The Advisory Youth Council of The Bahamas (AYC) has offered its feedback on the state of the Bahamian economy, suggesting that the government must become more innovative in terms of generating revenue and improving the economy overall.

“The Government of The Bahamas should implement a tax system that would produce sustainable income to make the necessary investment in energy, educational, health, agriculture, and innovation,” said a statement obtained by Guardian Business yesterday.  “The government must prepare its country for a technological future, one in which its citizens will compete in a competitive economic market.  The key to The Bahamas’ economic success is their (government’s) ability to create an independent economy which will provide stability to each one of its islands.”

The AYC mentioned that the country’s economy is “increasingly vulnerable,” noting that North America and Europe’s economic challenges affect economic growth in The Bahamas.  The recovery of those nations impacts capital inflow, tourism and export revenue.

The inability to diversify the economy has been a constant problem for the country, according to the AYC.

“The Government of The Bahamas has continually struggled with economic diversification, due to its inability to provide adequate infrastructural development throughout its islands, because of high cost,” the statement said.  “The Bahamas economy is recovering from a 10 percent decline in tourism arrivals in 2009, while the country’s foreign direct investment decreased by some 30 percent.”

However, the AYC said signs are pointing towards recovery, with growth in the tourism sector leading the way due in part to rising cruise numbers and efforts to generate more tourism business from Latin America.  The fact that the banking sector has remained stable is also a positive sign according to the group.

The AYC said The Bahamas is on the right track, but the government must remained focused on fostering growth.

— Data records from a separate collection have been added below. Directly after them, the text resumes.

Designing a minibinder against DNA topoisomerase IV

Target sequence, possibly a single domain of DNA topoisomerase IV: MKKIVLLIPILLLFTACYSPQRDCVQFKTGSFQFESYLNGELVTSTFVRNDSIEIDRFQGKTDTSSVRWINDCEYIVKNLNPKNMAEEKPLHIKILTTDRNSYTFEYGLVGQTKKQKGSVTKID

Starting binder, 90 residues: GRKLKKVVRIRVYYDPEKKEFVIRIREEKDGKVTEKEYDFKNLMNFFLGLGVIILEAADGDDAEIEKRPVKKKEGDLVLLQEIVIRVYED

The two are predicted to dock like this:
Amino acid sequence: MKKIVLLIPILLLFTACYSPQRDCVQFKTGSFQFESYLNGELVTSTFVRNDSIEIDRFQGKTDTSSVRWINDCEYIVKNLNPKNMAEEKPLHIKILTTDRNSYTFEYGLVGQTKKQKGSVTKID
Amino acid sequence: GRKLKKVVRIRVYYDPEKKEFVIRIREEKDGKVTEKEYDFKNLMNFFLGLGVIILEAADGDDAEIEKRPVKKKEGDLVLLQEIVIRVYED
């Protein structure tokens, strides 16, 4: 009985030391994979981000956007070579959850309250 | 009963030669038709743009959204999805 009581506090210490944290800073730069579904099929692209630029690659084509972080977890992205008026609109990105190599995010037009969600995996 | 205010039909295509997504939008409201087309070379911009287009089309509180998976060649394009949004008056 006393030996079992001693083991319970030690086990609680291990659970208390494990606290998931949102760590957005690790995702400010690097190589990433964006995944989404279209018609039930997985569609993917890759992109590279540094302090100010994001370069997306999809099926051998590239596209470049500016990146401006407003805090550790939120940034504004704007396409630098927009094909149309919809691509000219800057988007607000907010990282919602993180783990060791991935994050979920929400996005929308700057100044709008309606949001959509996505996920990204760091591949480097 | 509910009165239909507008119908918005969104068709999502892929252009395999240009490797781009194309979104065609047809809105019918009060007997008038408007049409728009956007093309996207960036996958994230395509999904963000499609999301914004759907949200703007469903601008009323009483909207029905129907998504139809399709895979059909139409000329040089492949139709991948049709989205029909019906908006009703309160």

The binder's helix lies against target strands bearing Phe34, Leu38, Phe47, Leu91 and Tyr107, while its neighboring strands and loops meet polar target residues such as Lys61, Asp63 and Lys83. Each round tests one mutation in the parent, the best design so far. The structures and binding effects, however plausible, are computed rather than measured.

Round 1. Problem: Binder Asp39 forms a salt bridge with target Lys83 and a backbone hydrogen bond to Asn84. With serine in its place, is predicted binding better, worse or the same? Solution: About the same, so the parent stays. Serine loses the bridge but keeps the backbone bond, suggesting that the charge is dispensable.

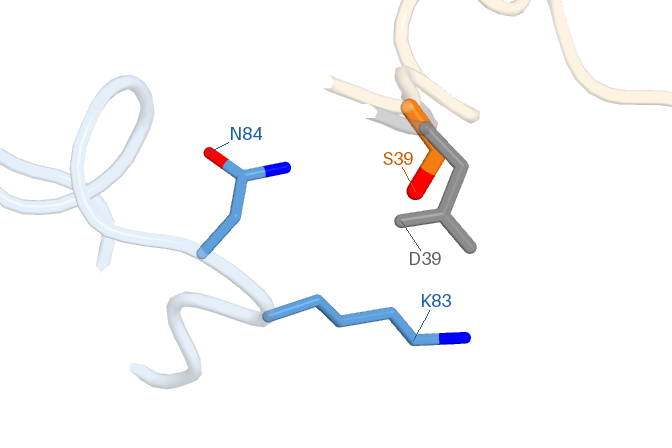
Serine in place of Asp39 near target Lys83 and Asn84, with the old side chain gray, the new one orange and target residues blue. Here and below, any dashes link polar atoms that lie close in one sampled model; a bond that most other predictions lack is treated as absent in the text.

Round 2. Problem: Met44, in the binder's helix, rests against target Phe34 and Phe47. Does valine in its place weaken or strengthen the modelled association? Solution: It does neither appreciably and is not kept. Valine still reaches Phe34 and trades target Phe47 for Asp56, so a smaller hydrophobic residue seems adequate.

“Despite the economic challenges the government should never compromise the investment in the education and health of its country,” the AYC said.  “We are willing to make progress on the economic issue that confronts us, but our ability to move on these issues will depend of course on how much progress we see from the government.  A robust conversation is needed to discuss the futuristic economic development of our country and ways to vitalize development on the Family Islands,” AYC noted.